Materials and methods. 70 children with HCV aged 2–17 years were examined. The stage of liver fibrosis was determined by the APRI index and the method of shear wave elastography.
Results. The majority (82.8%; n=58) of children were diagnosed with HBeAgEpositive HBV infection: HBeAg-positive chronic hepatitis occurred in 54.3% (n=38) of children, HBeAg-positive chronic infection in 28.6% (n=20). 15.7% (n=11) of children had HBeAg-negative chronic infection, and only one (1.4%) patient had HBeAg-negative chronic hepatitis. According to the results of shear wave elastography, in 64.3% (n=45) the stage of liver fibrosis F0-1 was diagnosed; in 35.7% (n=25) — stage of fibrosis >F2. According to APRI score, 63.0% (n=44) had liver fibrosis F0-1, and liver fibrosis stage >F2 was diagnosed in 37.2% (n=26). According to liver elastography, 42.0% of patients with HBeAg-positive chronic hepatitis were diagnosed with liver fibrosis stage >F2. According to APRI score, almost 66% (n=46) of children with HBeAg-positive chronic hepatitis had progressive liver fibrosis >F2. According to the correlation analysis results, a direct correlation was found between liver enzymes levels and APRI score — ALT (τ=0.67; p<0.05), AST (τ=0.72; p<0.05) and GGT (τ=0.26; p<0.05).
Conclusions. Most children with chronic HBV infection had stage F0-1 liver fibrosis according to both elastography and APRI score (64% and 63%, respectively).

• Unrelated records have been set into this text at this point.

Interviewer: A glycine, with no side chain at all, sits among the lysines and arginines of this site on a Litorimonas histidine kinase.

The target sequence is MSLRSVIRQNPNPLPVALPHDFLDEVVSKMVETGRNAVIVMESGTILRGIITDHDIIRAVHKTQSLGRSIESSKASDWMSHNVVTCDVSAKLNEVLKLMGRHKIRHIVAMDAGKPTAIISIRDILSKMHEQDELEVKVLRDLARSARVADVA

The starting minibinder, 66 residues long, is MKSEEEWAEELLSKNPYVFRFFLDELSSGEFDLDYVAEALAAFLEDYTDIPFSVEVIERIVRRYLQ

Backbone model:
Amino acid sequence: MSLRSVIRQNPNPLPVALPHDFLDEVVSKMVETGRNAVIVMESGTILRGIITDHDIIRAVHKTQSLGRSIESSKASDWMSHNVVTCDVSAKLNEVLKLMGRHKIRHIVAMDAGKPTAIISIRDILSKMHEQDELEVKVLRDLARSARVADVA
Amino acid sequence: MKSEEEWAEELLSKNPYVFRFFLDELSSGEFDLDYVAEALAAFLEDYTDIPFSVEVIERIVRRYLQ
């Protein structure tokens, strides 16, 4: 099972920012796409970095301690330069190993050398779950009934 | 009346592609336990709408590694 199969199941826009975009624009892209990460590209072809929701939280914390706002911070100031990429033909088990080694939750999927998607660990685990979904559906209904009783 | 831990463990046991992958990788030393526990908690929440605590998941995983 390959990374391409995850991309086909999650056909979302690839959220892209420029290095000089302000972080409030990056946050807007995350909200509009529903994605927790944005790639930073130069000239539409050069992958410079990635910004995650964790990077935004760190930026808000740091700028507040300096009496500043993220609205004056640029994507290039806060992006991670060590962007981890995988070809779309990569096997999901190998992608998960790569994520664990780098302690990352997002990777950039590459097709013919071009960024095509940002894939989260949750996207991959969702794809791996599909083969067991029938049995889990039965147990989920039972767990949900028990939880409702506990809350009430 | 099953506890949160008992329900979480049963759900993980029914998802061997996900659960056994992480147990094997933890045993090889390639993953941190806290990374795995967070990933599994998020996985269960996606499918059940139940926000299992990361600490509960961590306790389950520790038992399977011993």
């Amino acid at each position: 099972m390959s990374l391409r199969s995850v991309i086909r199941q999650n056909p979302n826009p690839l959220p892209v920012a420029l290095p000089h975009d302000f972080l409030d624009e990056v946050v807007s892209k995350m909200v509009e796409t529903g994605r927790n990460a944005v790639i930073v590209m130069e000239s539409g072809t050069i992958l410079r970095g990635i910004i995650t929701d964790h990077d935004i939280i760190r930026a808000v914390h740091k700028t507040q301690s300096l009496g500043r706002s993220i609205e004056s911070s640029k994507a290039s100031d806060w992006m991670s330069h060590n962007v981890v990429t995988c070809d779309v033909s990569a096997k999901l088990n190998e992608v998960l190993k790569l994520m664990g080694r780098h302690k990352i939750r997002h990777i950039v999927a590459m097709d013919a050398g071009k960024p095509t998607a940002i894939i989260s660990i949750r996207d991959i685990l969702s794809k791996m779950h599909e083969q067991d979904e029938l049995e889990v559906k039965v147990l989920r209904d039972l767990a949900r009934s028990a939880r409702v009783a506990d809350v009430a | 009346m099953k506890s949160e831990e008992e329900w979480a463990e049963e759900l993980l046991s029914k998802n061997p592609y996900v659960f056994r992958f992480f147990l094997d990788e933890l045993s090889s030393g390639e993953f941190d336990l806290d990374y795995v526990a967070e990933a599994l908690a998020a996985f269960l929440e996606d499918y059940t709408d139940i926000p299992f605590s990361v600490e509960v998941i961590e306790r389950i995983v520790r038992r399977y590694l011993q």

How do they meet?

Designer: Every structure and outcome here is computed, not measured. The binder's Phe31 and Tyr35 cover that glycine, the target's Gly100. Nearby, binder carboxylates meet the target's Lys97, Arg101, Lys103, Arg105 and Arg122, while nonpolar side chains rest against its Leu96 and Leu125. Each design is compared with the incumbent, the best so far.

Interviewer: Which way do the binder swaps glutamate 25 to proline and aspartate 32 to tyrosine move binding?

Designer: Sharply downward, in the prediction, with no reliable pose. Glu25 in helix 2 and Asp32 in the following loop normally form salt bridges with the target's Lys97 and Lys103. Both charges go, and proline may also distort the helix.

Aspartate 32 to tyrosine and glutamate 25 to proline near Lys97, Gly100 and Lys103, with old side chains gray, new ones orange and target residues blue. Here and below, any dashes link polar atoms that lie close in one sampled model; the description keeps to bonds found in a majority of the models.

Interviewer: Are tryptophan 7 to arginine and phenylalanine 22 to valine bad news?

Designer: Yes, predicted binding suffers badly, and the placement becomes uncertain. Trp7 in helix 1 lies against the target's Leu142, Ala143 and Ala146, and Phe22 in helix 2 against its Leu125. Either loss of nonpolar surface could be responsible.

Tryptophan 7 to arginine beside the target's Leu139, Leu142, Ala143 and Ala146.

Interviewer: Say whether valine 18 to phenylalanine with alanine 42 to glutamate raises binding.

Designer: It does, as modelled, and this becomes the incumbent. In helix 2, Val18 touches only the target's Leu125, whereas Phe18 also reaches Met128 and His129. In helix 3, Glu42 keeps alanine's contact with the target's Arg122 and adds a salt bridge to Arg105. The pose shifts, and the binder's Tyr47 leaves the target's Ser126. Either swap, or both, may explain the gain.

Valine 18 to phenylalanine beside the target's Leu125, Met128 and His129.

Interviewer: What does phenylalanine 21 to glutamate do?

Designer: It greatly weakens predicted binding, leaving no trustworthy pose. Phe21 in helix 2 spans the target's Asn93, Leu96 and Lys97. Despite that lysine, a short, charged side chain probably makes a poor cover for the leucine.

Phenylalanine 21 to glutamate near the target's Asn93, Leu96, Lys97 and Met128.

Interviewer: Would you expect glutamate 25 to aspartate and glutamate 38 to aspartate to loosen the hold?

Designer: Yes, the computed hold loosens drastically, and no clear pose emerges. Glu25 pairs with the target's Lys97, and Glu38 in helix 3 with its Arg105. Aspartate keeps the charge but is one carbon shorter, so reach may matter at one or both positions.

Elastography fibrosis stage >F2 was diagnosed in 42% of HBeAg-positive chronic hepatitis, while APRI index fibrosis stage >F2 was diagnosed in 66% of patients with HBeAg-positive chronic hepatitis.
Thus, the results of the liver fibrosis evaluation according to the liver elastography and APRI score in children with chronic HBV infection are similar and can be used in clinical practice to select patients who require antiviral therapy. The APRI score depends on the activity of hepatitis and its use in children with HBeAg-positive chronic hepatitis has certain limitations.
The research was carried out in accordance with the principles of the Helsinki declaration. The study protocol was approved by the Local Ethics Committee of the participating institution. The informed consent of the patient was obtained for conducting the studies.
No conflict of interest was declared by the authors.